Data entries

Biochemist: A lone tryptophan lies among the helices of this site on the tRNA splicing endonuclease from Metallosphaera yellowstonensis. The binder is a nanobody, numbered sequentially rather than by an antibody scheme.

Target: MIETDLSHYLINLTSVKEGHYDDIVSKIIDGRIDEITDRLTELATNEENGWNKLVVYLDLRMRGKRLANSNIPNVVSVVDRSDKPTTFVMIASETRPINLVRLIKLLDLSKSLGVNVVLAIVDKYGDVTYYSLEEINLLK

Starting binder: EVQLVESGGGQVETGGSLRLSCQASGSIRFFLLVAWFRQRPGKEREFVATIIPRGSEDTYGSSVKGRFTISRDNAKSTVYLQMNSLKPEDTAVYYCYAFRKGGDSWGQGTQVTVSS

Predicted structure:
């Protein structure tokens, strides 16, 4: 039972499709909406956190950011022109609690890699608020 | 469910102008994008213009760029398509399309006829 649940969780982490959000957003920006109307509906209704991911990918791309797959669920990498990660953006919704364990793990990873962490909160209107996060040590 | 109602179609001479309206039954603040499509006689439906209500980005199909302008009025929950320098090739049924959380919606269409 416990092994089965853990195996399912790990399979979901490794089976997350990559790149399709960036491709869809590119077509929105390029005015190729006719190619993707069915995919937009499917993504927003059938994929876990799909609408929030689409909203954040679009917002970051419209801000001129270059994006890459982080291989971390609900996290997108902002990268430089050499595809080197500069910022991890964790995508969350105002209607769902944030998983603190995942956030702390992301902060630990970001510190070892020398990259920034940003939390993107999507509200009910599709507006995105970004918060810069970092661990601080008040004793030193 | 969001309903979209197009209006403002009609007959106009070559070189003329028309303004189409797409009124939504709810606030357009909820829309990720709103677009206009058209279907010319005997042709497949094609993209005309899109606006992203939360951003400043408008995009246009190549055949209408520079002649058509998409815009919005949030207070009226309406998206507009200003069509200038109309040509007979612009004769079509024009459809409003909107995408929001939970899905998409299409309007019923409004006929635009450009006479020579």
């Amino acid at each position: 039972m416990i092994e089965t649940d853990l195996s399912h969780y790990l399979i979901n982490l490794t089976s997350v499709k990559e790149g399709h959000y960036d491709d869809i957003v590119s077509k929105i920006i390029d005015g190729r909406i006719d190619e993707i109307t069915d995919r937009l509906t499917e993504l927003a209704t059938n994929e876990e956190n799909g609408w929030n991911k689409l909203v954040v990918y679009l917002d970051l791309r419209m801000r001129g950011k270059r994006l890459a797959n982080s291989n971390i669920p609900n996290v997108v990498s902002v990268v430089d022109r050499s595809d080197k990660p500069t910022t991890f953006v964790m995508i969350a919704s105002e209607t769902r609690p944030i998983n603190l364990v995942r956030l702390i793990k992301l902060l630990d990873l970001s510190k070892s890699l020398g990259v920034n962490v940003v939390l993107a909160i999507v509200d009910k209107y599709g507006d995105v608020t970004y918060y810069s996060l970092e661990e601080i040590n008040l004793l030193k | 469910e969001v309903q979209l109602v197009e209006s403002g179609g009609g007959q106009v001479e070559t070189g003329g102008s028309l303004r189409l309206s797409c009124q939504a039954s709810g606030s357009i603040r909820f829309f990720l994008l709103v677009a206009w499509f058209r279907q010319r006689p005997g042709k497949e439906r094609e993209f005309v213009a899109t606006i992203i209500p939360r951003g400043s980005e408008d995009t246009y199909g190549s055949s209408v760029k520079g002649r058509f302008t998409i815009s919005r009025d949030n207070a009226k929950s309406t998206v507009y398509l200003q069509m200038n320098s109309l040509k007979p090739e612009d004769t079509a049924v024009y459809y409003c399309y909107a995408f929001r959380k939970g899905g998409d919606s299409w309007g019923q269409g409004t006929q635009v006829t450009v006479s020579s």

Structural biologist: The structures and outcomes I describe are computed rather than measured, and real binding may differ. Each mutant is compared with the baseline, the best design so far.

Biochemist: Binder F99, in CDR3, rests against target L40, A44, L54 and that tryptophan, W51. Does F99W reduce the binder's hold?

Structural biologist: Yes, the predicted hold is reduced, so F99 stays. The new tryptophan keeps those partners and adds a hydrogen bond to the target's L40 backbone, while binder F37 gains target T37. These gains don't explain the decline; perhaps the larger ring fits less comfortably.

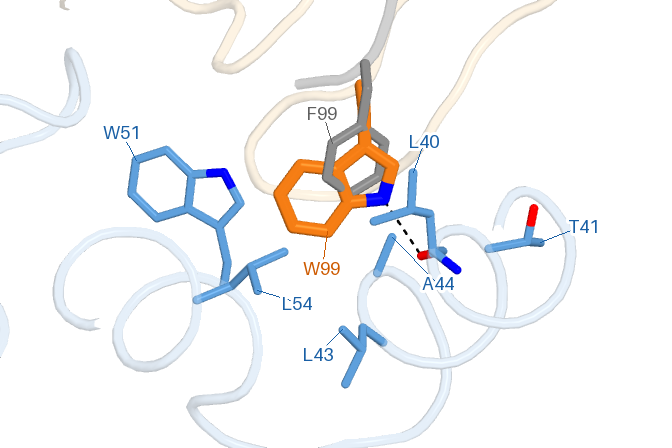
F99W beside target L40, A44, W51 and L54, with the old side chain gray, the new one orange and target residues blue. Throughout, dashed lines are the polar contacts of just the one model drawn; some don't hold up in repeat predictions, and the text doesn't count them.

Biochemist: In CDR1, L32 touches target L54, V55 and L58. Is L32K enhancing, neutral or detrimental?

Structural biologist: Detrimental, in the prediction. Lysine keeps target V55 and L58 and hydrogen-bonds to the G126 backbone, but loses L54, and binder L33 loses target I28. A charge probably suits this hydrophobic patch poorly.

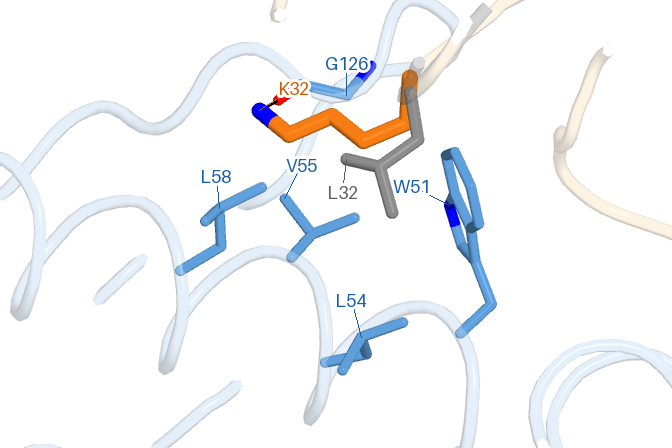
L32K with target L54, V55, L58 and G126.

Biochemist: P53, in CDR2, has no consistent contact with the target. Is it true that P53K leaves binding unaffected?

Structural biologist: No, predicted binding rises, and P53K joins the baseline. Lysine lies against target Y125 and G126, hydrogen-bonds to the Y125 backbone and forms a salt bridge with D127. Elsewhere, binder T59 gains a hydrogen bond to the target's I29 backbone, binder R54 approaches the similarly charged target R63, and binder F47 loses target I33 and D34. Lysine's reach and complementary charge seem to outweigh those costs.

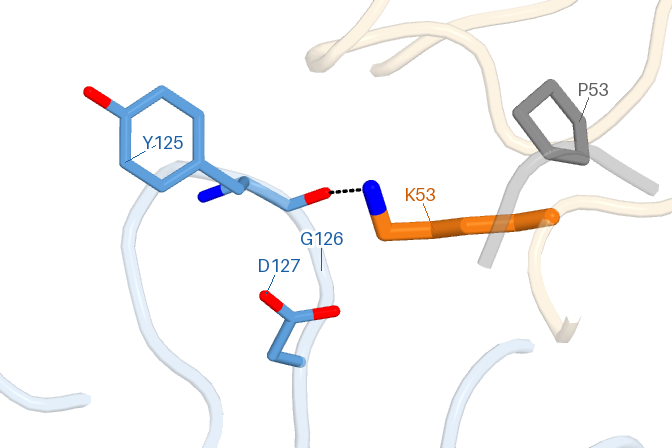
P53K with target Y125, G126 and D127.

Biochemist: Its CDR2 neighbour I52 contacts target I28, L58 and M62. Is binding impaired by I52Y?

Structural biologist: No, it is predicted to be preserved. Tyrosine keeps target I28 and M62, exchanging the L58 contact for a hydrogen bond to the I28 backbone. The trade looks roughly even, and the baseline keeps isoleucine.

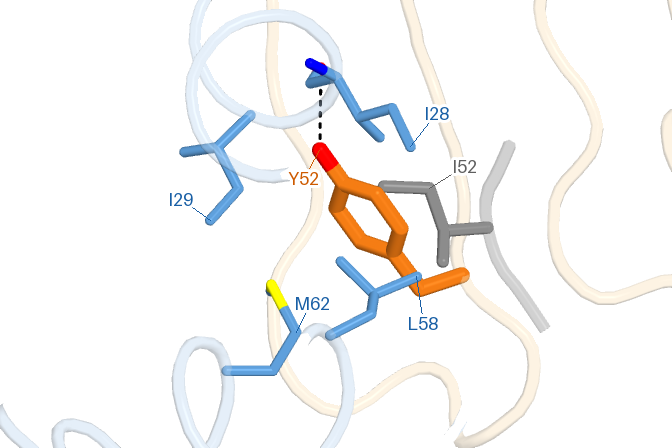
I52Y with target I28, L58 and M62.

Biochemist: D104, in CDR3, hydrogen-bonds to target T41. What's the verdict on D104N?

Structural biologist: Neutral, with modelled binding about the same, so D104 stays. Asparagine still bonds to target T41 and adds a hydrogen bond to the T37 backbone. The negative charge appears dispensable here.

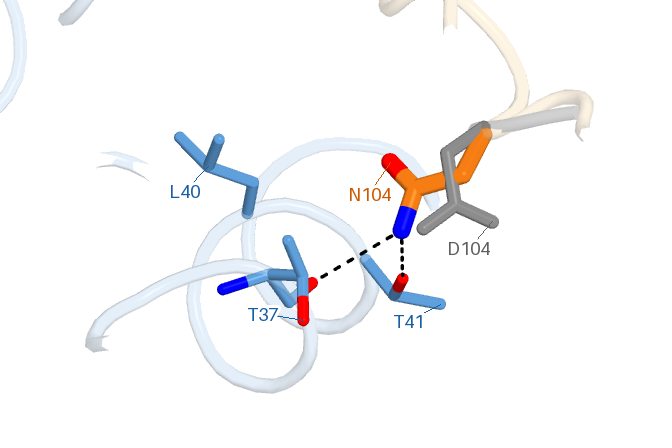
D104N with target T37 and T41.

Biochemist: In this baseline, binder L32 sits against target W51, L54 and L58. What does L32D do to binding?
--
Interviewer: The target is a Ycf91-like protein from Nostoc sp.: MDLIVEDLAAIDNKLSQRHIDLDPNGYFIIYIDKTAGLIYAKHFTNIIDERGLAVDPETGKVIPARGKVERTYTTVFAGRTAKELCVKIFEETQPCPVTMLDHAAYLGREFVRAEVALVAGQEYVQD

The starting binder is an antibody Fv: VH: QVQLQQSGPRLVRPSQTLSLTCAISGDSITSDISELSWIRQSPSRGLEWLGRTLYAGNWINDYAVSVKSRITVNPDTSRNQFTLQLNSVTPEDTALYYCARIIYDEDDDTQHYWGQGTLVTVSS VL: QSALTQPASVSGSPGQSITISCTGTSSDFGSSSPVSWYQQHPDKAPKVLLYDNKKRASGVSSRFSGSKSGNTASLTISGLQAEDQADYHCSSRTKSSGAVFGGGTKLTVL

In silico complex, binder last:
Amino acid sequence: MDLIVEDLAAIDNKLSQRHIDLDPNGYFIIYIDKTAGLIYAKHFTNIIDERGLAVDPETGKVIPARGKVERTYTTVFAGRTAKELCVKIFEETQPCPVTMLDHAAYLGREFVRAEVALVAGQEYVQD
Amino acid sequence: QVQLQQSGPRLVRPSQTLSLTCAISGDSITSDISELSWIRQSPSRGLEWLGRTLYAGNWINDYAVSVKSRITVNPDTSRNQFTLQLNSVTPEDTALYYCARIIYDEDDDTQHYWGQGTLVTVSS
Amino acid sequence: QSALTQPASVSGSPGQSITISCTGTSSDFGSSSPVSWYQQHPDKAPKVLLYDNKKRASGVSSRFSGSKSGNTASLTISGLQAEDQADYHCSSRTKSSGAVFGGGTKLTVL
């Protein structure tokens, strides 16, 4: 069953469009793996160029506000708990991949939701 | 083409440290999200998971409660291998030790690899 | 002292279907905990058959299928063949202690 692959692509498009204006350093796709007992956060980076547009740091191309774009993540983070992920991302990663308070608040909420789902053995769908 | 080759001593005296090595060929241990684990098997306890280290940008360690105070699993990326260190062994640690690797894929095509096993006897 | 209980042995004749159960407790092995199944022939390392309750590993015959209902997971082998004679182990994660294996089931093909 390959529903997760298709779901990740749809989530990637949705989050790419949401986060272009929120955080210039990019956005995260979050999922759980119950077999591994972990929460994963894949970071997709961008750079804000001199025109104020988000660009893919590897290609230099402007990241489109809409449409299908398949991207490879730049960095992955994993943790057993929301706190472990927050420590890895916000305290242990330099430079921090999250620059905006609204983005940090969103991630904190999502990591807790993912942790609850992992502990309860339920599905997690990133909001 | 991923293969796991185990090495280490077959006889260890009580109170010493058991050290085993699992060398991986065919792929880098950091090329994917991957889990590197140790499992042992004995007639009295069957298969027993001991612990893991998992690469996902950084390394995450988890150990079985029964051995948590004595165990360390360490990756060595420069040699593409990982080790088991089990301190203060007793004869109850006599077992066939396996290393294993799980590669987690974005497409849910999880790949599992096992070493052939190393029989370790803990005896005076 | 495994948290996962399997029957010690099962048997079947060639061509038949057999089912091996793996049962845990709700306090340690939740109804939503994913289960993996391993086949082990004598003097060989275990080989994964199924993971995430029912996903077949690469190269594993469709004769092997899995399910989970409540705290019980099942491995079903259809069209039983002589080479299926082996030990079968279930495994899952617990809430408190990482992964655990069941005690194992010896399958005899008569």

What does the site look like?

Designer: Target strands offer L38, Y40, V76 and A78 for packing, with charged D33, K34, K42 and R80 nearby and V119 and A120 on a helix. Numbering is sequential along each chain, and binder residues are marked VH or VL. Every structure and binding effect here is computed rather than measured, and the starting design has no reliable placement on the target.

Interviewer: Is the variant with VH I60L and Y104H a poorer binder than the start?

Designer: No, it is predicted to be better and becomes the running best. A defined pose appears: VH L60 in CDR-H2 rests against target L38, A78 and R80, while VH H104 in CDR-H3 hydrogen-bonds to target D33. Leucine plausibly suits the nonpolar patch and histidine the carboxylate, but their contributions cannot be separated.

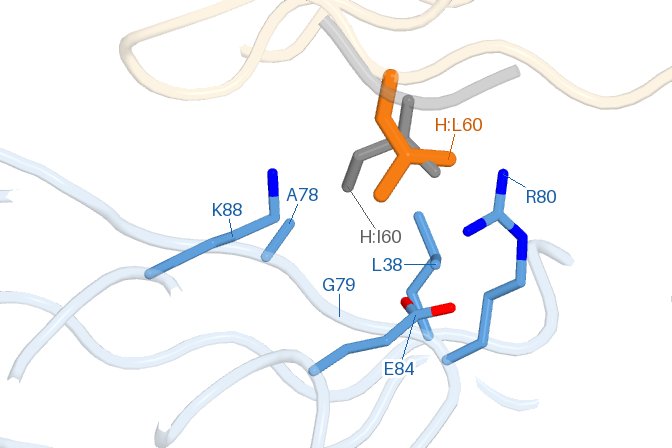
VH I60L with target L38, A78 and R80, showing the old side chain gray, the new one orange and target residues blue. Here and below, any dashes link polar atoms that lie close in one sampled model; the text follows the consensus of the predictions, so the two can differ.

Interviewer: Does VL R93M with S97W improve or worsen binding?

◆ Problem to work on: Please make an exact copy of the lines above from the line with "Designer: Target strands" through the line with "Interviewer: Is the", both ends included.

◆ Written answer:
Designer: Target strands offer L38, Y40, V76 and A78 for packing, with charged D33, K34, K42 and R80 nearby and V119 and A120 on a helix. Numbering is sequential along each chain, and binder residues are marked VH or VL. Every structure and binding effect here is computed rather than measured, and the starting design has no reliable placement on the target.

Interviewer: Is the variant with VH I60L and Y104H a poorer binder than the start?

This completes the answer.